*** Recorded information Section Begins ***

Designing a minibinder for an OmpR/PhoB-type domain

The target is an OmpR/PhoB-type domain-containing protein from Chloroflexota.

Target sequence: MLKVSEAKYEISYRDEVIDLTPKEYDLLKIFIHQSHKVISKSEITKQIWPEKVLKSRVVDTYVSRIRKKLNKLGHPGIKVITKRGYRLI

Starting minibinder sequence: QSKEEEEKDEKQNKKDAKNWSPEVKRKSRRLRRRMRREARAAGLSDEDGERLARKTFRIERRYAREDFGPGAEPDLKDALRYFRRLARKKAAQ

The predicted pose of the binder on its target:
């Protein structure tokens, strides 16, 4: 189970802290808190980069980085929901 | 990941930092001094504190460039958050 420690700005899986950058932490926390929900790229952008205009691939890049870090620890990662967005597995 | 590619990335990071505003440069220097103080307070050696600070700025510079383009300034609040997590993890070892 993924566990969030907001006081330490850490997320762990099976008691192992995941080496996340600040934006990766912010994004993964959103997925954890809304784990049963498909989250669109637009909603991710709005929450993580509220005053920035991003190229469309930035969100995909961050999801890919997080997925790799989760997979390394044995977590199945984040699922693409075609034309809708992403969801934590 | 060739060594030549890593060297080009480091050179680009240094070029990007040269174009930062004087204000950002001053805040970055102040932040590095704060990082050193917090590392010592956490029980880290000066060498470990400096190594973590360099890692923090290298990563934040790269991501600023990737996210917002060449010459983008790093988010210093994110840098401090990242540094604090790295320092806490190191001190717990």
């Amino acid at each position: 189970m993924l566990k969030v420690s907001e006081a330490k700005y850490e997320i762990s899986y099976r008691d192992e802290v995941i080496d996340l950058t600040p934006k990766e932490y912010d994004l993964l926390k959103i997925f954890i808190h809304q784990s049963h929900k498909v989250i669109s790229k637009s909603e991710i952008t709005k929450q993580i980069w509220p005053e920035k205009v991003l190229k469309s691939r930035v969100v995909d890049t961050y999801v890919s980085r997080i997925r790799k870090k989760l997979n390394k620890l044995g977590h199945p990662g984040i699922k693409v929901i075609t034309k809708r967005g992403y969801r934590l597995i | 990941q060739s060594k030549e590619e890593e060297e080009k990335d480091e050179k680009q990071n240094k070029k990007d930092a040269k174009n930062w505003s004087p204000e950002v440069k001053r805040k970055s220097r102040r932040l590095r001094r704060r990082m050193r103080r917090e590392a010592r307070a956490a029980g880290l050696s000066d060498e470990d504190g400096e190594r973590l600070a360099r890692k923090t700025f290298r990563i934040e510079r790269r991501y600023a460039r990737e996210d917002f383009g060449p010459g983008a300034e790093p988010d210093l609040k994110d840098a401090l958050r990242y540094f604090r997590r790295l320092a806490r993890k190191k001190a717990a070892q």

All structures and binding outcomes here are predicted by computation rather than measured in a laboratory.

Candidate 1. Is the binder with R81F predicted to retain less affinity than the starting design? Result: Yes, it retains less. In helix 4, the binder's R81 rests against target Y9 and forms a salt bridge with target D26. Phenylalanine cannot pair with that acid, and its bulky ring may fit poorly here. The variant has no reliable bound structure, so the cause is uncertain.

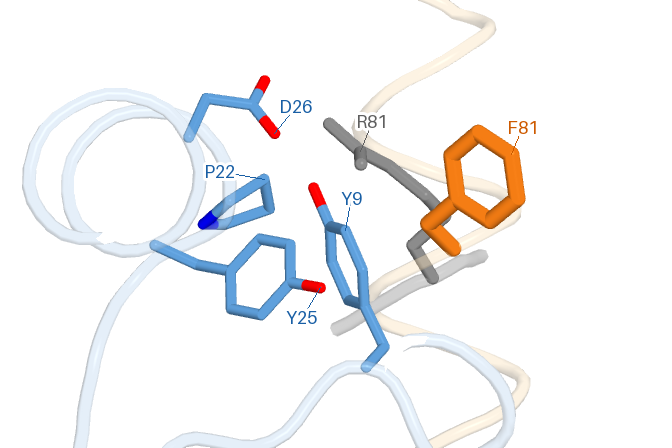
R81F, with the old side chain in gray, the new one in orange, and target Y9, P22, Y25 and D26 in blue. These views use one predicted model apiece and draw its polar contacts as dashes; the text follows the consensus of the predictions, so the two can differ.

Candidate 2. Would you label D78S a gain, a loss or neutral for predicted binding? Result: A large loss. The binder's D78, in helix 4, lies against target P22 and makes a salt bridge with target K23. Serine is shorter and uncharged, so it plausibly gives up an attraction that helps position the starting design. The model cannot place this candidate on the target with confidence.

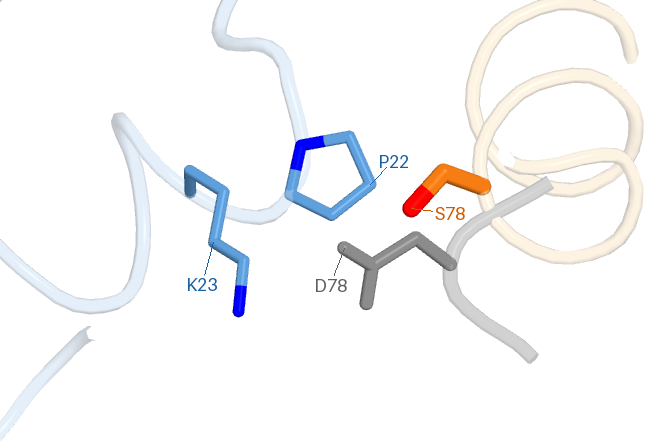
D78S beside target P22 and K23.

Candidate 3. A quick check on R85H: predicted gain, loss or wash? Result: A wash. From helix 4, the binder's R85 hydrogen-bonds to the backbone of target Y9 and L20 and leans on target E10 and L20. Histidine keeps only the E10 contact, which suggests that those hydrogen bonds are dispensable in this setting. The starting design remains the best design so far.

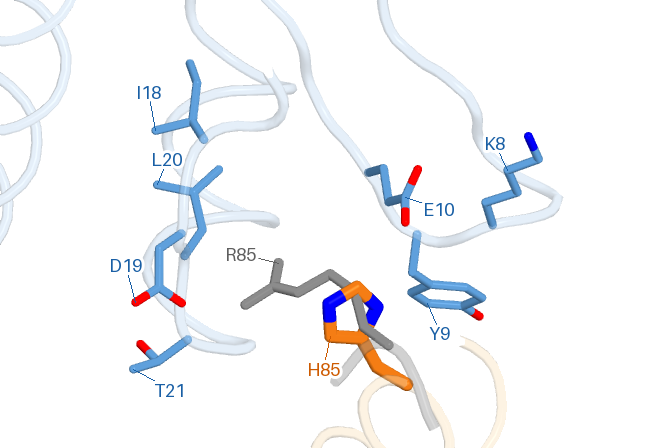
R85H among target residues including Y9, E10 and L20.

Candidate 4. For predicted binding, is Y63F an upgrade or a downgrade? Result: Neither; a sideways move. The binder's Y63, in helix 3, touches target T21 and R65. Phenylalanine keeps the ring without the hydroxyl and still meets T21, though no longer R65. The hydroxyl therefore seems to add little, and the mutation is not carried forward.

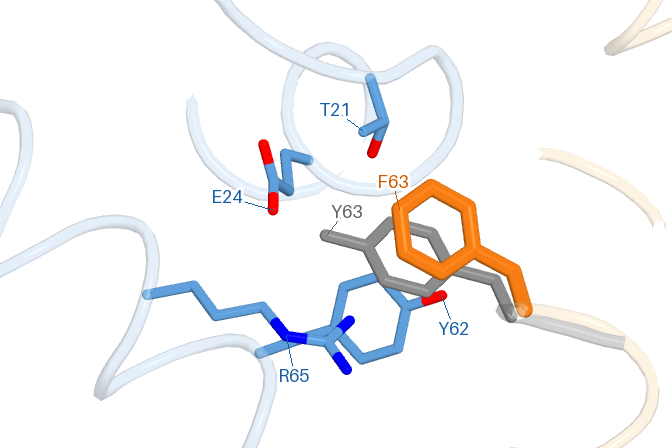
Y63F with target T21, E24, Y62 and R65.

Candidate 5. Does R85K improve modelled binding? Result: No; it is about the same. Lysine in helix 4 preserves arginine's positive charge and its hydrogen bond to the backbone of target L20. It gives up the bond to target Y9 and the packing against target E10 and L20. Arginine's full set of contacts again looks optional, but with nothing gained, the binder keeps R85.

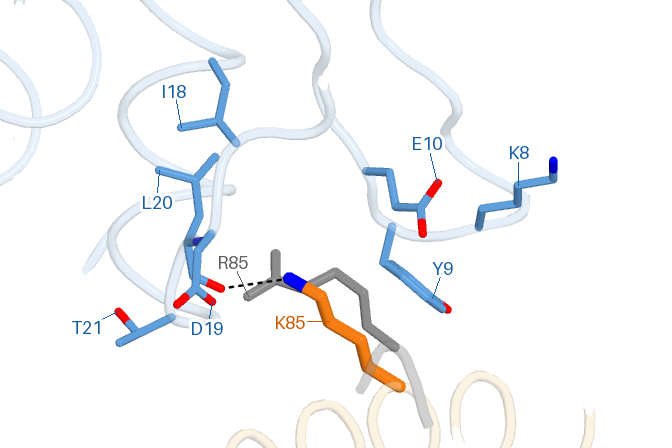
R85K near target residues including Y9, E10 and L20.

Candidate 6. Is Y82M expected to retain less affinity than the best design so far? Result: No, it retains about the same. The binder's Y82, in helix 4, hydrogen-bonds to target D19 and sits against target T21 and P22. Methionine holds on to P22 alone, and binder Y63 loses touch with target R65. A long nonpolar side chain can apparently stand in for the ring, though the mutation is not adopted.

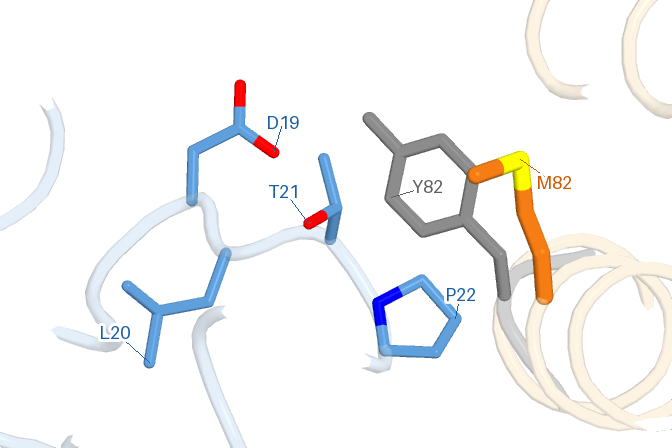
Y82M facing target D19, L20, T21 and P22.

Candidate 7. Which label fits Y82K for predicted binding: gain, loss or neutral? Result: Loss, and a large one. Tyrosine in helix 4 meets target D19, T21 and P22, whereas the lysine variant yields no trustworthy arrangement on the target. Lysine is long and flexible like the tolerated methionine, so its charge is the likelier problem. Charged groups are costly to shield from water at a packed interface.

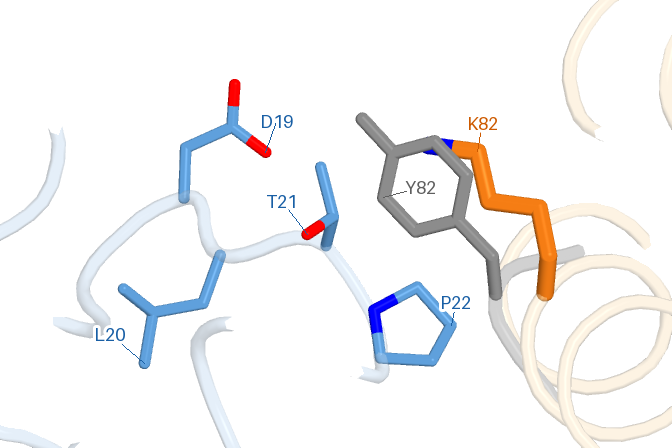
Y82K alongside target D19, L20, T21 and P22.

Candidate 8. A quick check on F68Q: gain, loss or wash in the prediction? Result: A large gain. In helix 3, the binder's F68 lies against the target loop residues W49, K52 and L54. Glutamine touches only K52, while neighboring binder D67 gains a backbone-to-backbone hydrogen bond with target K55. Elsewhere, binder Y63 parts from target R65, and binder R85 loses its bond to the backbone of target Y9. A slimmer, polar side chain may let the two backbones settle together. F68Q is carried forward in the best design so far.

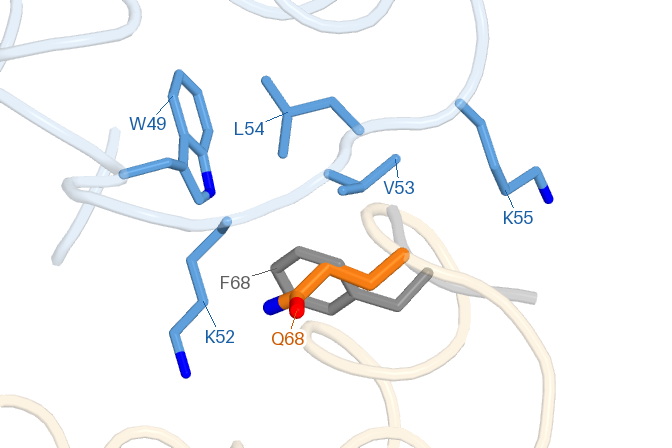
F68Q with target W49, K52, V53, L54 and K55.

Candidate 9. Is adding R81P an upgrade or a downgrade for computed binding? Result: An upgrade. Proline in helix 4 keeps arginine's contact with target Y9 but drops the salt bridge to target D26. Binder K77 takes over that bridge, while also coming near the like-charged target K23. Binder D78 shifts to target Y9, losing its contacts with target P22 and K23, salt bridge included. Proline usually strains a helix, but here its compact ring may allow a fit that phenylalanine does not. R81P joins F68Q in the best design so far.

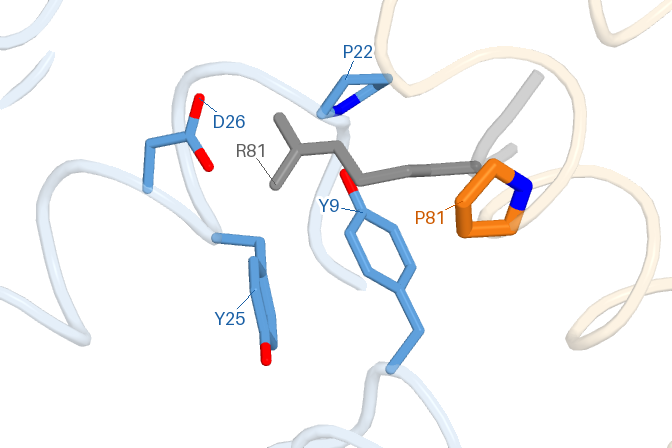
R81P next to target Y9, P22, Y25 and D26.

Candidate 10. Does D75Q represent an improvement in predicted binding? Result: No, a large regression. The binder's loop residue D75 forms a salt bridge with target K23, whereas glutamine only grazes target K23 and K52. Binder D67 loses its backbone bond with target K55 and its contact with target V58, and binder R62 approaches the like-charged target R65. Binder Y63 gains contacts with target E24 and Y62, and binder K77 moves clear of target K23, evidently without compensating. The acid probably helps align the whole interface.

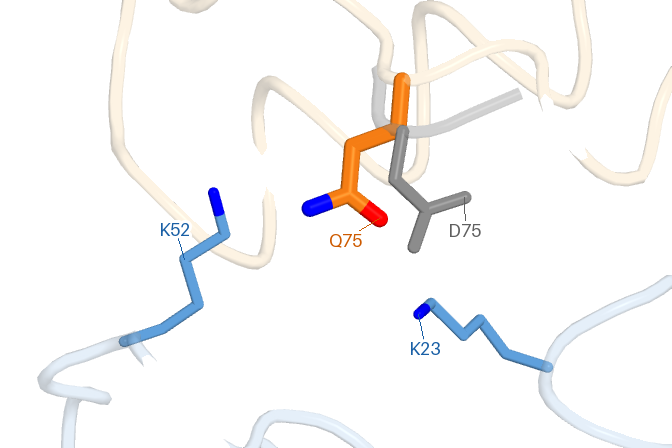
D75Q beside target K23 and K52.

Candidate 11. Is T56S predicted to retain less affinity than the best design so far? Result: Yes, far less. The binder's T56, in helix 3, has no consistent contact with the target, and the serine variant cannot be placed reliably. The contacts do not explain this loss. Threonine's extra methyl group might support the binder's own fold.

*** Recorded information Section Ends ***

## [What needs to be done]
Print all the material above verbatim and omit its pictures.

## [Response box]
Designing a minibinder for an OmpR/PhoB-type domain

The target is an OmpR/PhoB-type domain-containing protein from Chloroflexota.

Target sequence: MLKVSEAKYEISYRDEVIDLTPKEYDLLKIFIHQSHKVISKSEITKQIWPEKVLKSRVVDTYVSRIRKKLNKLGHPGIKVITKRGYRLI

Starting minibinder sequence: QSKEEEEKDEKQNKKDAKNWSPEVKRKSRRLRRRMRREARAAGLSDEDGERLARKTFRIERRYAREDFGPGAEPDLKDALRYFRRLARKKAAQ

The predicted pose of the binder on its target:
């Protein structure tokens, strides 16, 4: 189970802290808190980069980085929901 | 990941930092001094504190460039958050 420690700005899986950058932490926390929900790229952008205009691939890049870090620890990662967005597995 | 590619990335990071505003440069220097103080307070050696600070700025510079383009300034609040997590993890070892 993924566990969030907001006081330490850490997320762990099976008691192992995941080496996340600040934006990766912010994004993964959103997925954890809304784990049963498909989250669109637009909603991710709005929450993580509220005053920035991003190229469309930035969100995909961050999801890919997080997925790799989760997979390394044995977590199945984040699922693409075609034309809708992403969801934590 | 060739060594030549890593060297080009480091050179680009240094070029990007040269174009930062004087204000950002001053805040970055102040932040590095704060990082050193917090590392010592956490029980880290000066060498470990400096190594973590360099890692923090290298990563934040790269991501600023990737996210917002060449010459983008790093988010210093994110840098401090990242540094604090790295320092806490190191001190717990």
């Amino acid at each position: 189970m993924l566990k969030v420690s907001e006081a330490k700005y850490e997320i762990s899986y099976r008691d192992e802290v995941i080496d996340l950058t600040p934006k990766e932490y912010d994004l993964l926390k959103i997925f954890i808190h809304q784990s049963h929900k498909v989250i669109s790229k637009s909603e991710i952008t709005k929450q993580i980069w509220p005053e920035k205009v991003l190229k469309s691939r930035v969100v995909d890049t961050y999801v890919s980085r997080i997925r790799k870090k989760l997979n390394k620890l044995g977590h199945p990662g984040i699922k693409v929901i075609t034309k809708r967005g992403y969801r934590l597995i | 990941q060739s060594k030549e590619e890593e060297e080009k990335d480091e050179k680009q990071n240094k070029k990007d930092a040269k174009n930062w505003s004087p204000e950002v440069k001053r805040k970055s220097r102040r932040l590095r001094r704060r990082m050193r103080r917090e590392a010592r307070a956490a029980g880290l050696s000066d060498e470990d504190g400096e190594r973590l600070a360099r890692k923090t700025f290298r990563i934040e510079r790269r991501y600023a460039r990737e996210d917002f383009g060449p010459g983008a300034e790093p988010d210093l609040k994110d840098a401090l958050r990242y540094f604090r997590r790295l320092a806490r993890k190191k001190a717990a070892q």

All structures and binding outcomes here are predicted by computation rather than measured in a laboratory.

Candidate 1. Is the binder with R81F predicted to retain less affinity than the starting design? Result: Yes, it retains less. In helix 4, the binder's R81 rests against target Y9 and forms a salt bridge with target D26. Phenylalanine cannot pair with that acid, and its bulky ring may fit poorly here. The variant has no reliable bound structure, so the cause is uncertain.

R81F, with the old side chain in gray, the new one in orange, and target Y9, P22, Y25 and D26 in blue. These views use one predicted model apiece and draw its polar contacts as dashes; the text follows the consensus of the predictions, so the two can differ.

Candidate 2. Would you label D78S a gain, a loss or neutral for predicted binding? Result: A large loss. The binder's D78, in helix 4, lies against target P22 and makes a salt bridge with target K23. Serine is shorter and uncharged, so it plausibly gives up an attraction that helps position the starting design. The model cannot place this candidate on the target with confidence.

D78S beside target P22 and K23.

Candidate 3. A quick check on R85H: predicted gain, loss or wash? Result: A wash. From helix 4, the binder's R85 hydrogen-bonds to the backbone of target Y9 and L20 and leans on target E10 and L20. Histidine keeps only the E10 contact, which suggests that those hydrogen bonds are dispensable in this setting. The starting design remains the best design so far.

R85H among target residues including Y9, E10 and L20.

Candidate 4. For predicted binding, is Y63F an upgrade or a downgrade? Result: Neither; a sideways move. The binder's Y63, in helix 3, touches target T21 and R65. Phenylalanine keeps the ring without the hydroxyl and still meets T21, though no longer R65. The hydroxyl therefore seems to add little, and the mutation is not carried forward.

Y63F with target T21, E24, Y62 and R65.

Candidate 5. Does R85K improve modelled binding? Result: No; it is about the same. Lysine in helix 4 preserves arginine's positive charge and its hydrogen bond to the backbone of target L20. It gives up the bond to target Y9 and the packing against target E10 and L20. Arginine's full set of contacts again looks optional, but with nothing gained, the binder keeps R85.

R85K near target residues including Y9, E10 and L20.

Candidate 6. Is Y82M expected to retain less affinity than the best design so far? Result: No, it retains about the same. The binder's Y82, in helix 4, hydrogen-bonds to target D19 and sits against target T21 and P22. Methionine holds on to P22 alone, and binder Y63 loses touch with target R65. A long nonpolar side chain can apparently stand in for the ring, though the mutation is not adopted.

Y82M facing target D19, L20, T21 and P22.

Candidate 7. Which label fits Y82K for predicted binding: gain, loss or neutral? Result: Loss, and a large one. Tyrosine in helix 4 meets target D19, T21 and P22, whereas the lysine variant yields no trustworthy arrangement on the target. Lysine is long and flexible like the tolerated methionine, so its charge is the likelier problem. Charged groups are costly to shield from water at a packed interface.

Y82K alongside target D19, L20, T21 and P22.

Candidate 8. A quick check on F68Q: gain, loss or wash in the prediction? Result: A large gain. In helix 3, the binder's F68 lies against the target loop residues W49, K52 and L54. Glutamine touches only K52, while neighboring binder D67 gains a backbone-to-backbone hydrogen bond with target K55. Elsewhere, binder Y63 parts from target R65, and binder R85 loses its bond to the backbone of target Y9. A slimmer, polar side chain may let the two backbones settle together. F68Q is carried forward in the best design so far.

F68Q with target W49, K52, V53, L54 and K55.

Candidate 9. Is adding R81P an upgrade or a downgrade for computed binding? Result: An upgrade. Proline in helix 4 keeps arginine's contact with target Y9 but drops the salt bridge to target D26. Binder K77 takes over that bridge, while also coming near the like-charged target K23. Binder D78 shifts to target Y9, losing its contacts with target P22 and K23, salt bridge included. Proline usually strains a helix, but here its compact ring may allow a fit that phenylalanine does not. R81P joins F68Q in the best design so far.

R81P next to target Y9, P22, Y25 and D26.

Candidate 10. Does D75Q represent an improvement in predicted binding? Result: No, a large regression. The binder's loop residue D75 forms a salt bridge with target K23, whereas glutamine only grazes target K23 and K52. Binder D67 loses its backbone bond with target K55 and its contact with target V58, and binder R62 approaches the like-charged target R65. Binder Y63 gains contacts with target E24 and Y62, and binder K77 moves clear of target K23, evidently without compensating. The acid probably helps align the whole interface.

D75Q beside target K23 and K52.

Candidate 11. Is T56S predicted to retain less affinity than the best design so far? Result: Yes, far less. The binder's T56, in helix 3, has no consistent contact with the target, and the serine variant cannot be placed reliably. The contacts do not explain this loss. Threonine's extra methyl group might support the binder's own fold.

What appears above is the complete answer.